=== Given records ===

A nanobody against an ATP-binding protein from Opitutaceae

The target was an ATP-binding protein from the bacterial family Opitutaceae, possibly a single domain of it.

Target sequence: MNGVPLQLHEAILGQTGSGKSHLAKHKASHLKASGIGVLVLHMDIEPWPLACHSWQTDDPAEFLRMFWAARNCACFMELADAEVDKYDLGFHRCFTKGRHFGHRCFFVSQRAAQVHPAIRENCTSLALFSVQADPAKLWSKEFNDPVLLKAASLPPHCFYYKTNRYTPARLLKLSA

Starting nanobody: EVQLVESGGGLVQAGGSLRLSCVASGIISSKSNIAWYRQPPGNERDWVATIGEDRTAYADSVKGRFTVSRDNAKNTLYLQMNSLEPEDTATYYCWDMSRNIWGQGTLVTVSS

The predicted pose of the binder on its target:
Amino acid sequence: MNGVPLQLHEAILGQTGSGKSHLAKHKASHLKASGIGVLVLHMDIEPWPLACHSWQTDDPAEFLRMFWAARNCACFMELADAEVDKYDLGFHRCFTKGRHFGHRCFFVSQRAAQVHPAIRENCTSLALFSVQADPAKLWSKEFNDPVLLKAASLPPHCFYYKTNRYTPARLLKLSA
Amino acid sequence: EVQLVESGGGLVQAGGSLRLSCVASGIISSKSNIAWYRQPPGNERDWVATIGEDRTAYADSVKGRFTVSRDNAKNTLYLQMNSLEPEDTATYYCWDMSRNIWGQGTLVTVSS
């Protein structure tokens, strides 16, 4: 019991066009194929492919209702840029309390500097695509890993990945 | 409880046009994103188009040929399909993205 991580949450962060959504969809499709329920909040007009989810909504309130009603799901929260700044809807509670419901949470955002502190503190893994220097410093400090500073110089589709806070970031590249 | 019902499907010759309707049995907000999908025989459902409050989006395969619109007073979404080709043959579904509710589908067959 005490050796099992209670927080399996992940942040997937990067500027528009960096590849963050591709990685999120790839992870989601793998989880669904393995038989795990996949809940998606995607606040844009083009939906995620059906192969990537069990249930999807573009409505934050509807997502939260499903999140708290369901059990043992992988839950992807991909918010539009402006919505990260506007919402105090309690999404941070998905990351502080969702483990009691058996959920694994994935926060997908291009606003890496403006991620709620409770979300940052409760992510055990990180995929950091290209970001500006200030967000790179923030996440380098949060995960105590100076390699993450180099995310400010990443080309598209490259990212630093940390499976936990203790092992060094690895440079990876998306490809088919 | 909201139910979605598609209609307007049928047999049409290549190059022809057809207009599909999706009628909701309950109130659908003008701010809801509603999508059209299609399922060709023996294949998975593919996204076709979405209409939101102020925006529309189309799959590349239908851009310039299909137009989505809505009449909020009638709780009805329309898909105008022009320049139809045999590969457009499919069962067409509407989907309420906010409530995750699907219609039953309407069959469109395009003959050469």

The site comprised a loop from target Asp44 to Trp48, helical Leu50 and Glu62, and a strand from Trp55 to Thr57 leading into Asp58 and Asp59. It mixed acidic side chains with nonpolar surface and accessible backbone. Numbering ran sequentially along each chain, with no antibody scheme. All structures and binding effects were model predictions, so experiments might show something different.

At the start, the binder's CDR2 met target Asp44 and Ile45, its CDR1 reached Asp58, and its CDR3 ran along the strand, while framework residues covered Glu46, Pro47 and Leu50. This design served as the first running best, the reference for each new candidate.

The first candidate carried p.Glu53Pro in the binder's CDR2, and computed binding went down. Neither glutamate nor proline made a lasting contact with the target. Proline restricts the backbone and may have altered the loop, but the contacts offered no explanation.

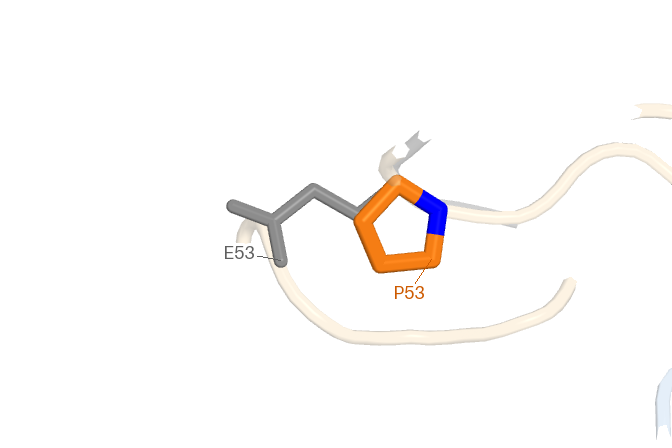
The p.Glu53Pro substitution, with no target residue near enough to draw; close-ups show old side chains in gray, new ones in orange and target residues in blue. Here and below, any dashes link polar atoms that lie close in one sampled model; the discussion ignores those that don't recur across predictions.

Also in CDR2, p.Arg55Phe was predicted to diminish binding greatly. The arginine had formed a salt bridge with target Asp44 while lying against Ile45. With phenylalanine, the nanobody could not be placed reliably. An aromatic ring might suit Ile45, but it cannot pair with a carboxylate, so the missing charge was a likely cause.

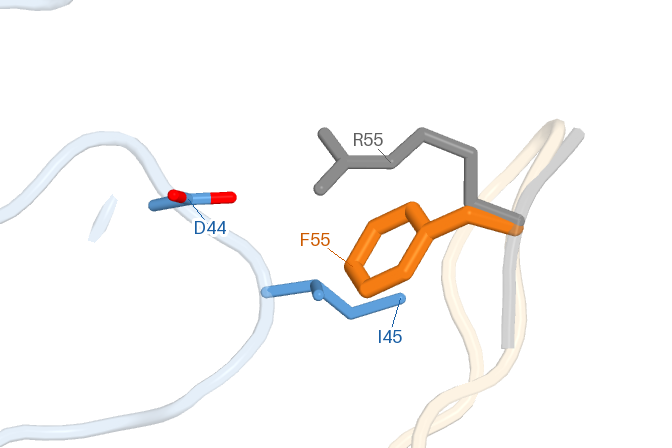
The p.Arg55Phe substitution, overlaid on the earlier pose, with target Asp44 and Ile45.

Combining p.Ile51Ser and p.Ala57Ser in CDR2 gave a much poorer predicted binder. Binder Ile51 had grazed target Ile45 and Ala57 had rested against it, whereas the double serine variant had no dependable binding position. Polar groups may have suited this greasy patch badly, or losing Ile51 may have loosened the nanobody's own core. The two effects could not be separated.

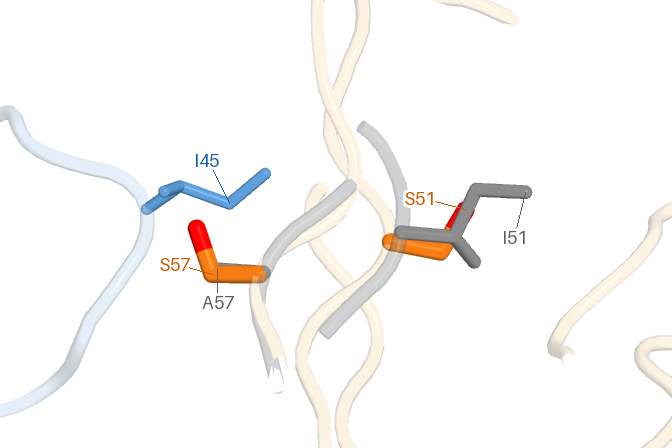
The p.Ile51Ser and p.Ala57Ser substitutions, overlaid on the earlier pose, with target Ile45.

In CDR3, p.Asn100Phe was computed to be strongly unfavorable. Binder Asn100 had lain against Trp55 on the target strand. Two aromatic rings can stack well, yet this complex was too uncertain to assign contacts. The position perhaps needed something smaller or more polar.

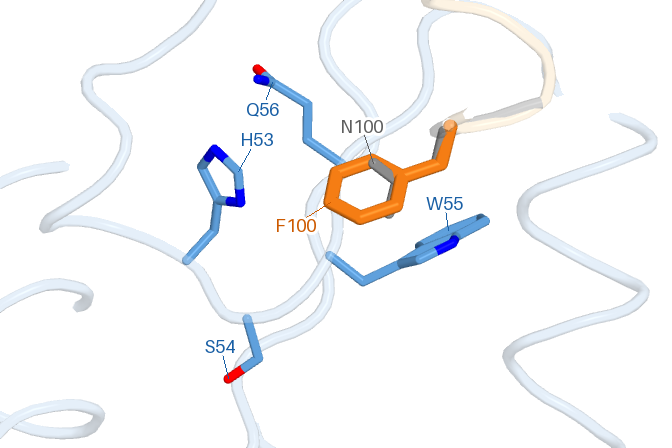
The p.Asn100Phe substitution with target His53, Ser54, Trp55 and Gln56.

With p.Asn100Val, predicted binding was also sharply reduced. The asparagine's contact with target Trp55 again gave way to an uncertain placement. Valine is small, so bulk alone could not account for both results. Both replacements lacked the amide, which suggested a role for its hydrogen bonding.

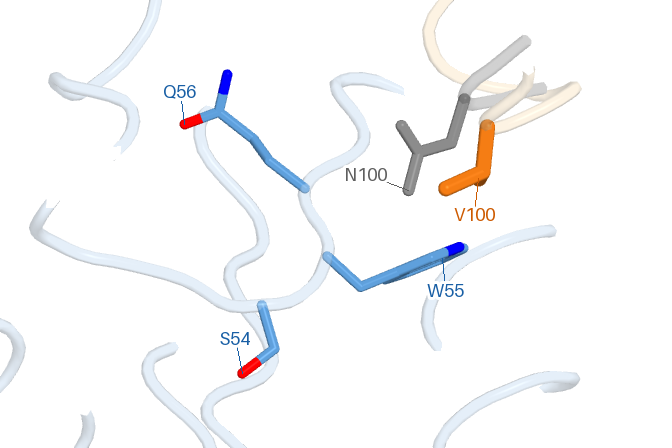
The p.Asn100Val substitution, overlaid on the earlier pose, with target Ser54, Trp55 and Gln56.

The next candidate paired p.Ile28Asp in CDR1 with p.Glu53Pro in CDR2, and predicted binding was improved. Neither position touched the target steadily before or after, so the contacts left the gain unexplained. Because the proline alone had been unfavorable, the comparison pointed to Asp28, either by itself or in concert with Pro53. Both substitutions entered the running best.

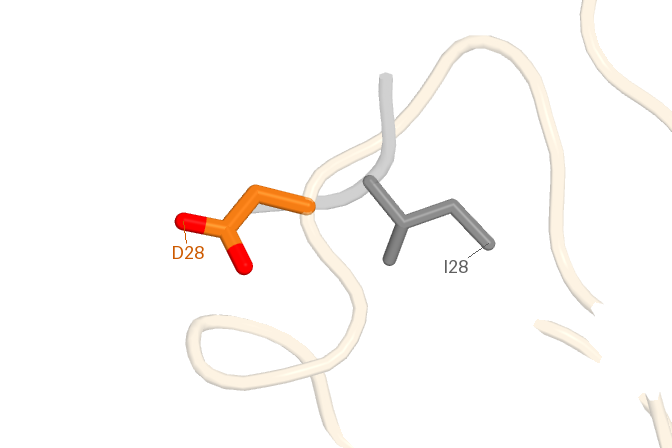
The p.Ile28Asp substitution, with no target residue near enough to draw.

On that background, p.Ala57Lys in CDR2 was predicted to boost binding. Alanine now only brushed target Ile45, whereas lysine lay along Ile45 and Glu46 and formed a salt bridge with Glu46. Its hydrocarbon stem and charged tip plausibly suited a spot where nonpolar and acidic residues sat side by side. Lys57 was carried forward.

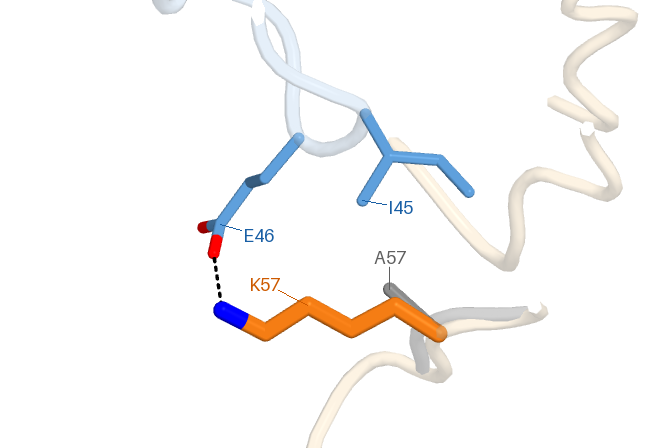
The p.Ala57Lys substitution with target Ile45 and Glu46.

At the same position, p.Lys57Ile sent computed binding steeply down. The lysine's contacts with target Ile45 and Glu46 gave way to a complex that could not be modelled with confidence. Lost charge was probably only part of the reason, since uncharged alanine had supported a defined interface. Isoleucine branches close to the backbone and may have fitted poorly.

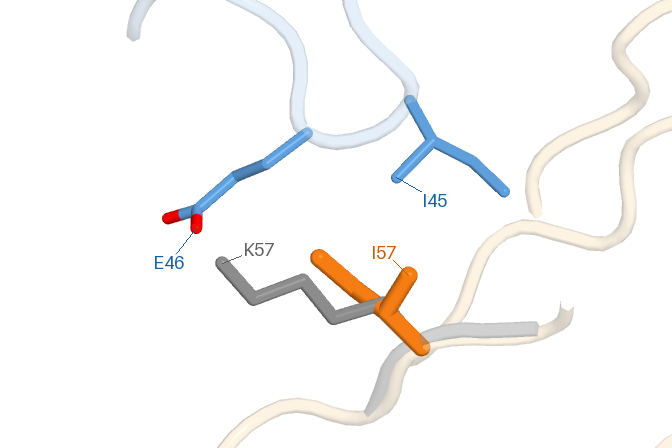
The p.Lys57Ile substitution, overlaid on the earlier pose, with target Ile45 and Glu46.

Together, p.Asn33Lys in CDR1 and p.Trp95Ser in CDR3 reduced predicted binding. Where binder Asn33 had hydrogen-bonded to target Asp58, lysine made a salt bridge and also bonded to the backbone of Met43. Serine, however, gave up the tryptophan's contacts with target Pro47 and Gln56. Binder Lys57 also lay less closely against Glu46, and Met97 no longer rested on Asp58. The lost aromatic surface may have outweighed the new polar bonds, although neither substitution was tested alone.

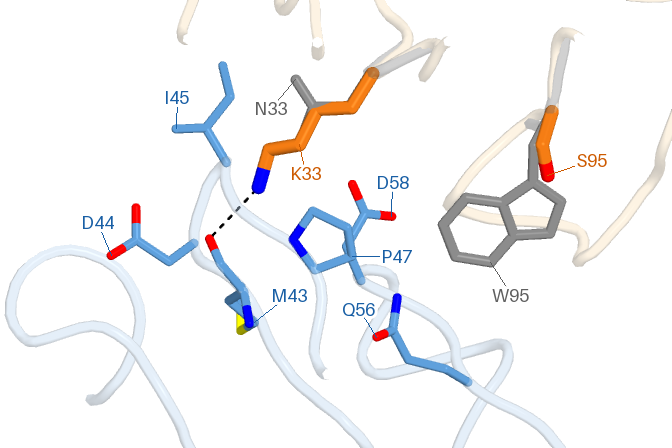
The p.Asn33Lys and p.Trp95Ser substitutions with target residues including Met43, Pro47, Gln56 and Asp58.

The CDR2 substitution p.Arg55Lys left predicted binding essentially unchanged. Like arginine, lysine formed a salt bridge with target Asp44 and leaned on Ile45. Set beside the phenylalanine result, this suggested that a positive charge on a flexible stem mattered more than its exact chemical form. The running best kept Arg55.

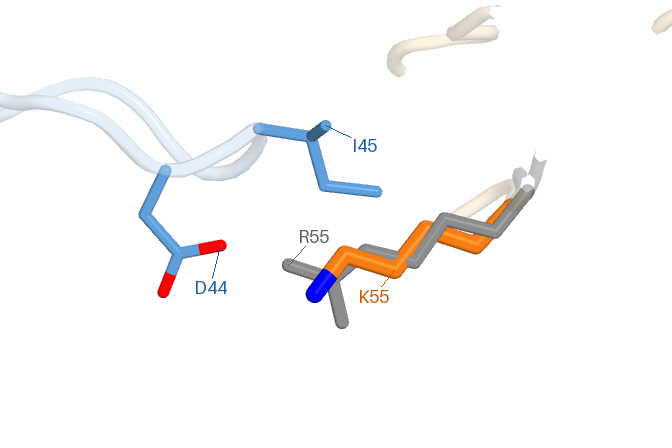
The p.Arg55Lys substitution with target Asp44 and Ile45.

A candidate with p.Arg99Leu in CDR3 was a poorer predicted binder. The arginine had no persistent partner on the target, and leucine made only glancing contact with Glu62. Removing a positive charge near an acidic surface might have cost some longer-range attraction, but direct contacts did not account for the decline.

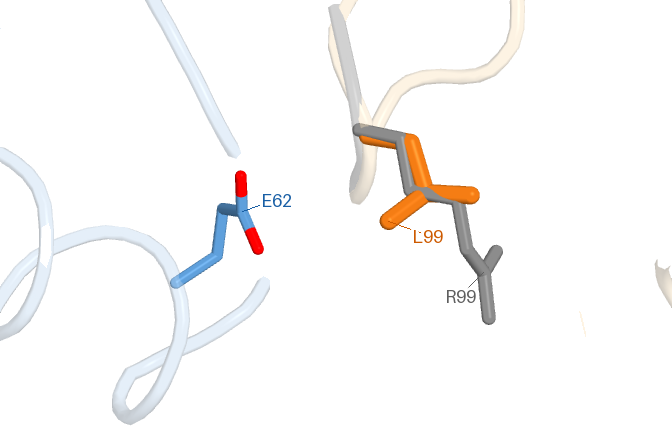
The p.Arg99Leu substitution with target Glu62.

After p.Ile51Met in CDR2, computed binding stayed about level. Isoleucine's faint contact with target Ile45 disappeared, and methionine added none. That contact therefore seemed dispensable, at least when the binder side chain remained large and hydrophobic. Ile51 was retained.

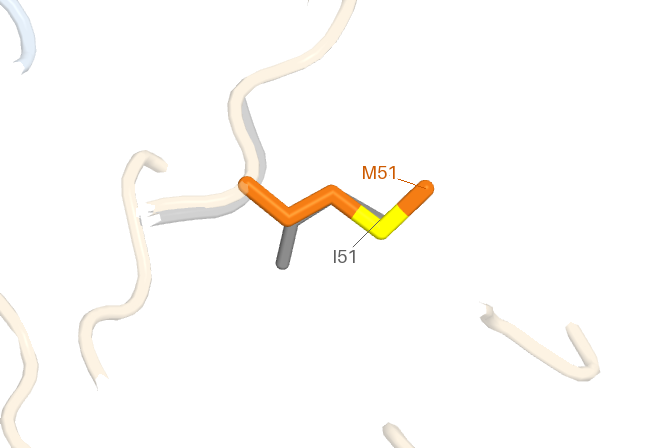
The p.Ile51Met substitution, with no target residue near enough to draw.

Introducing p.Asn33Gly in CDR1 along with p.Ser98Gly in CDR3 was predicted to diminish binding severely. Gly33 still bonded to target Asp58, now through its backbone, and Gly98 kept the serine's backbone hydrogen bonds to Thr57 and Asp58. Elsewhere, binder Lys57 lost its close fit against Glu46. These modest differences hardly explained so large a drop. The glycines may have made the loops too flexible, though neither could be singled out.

===

• _Instructions for the task_
Counting only lines that contain the word "Opitutaceae", state how many appear in the entries, and add nothing.

• _Task output_
2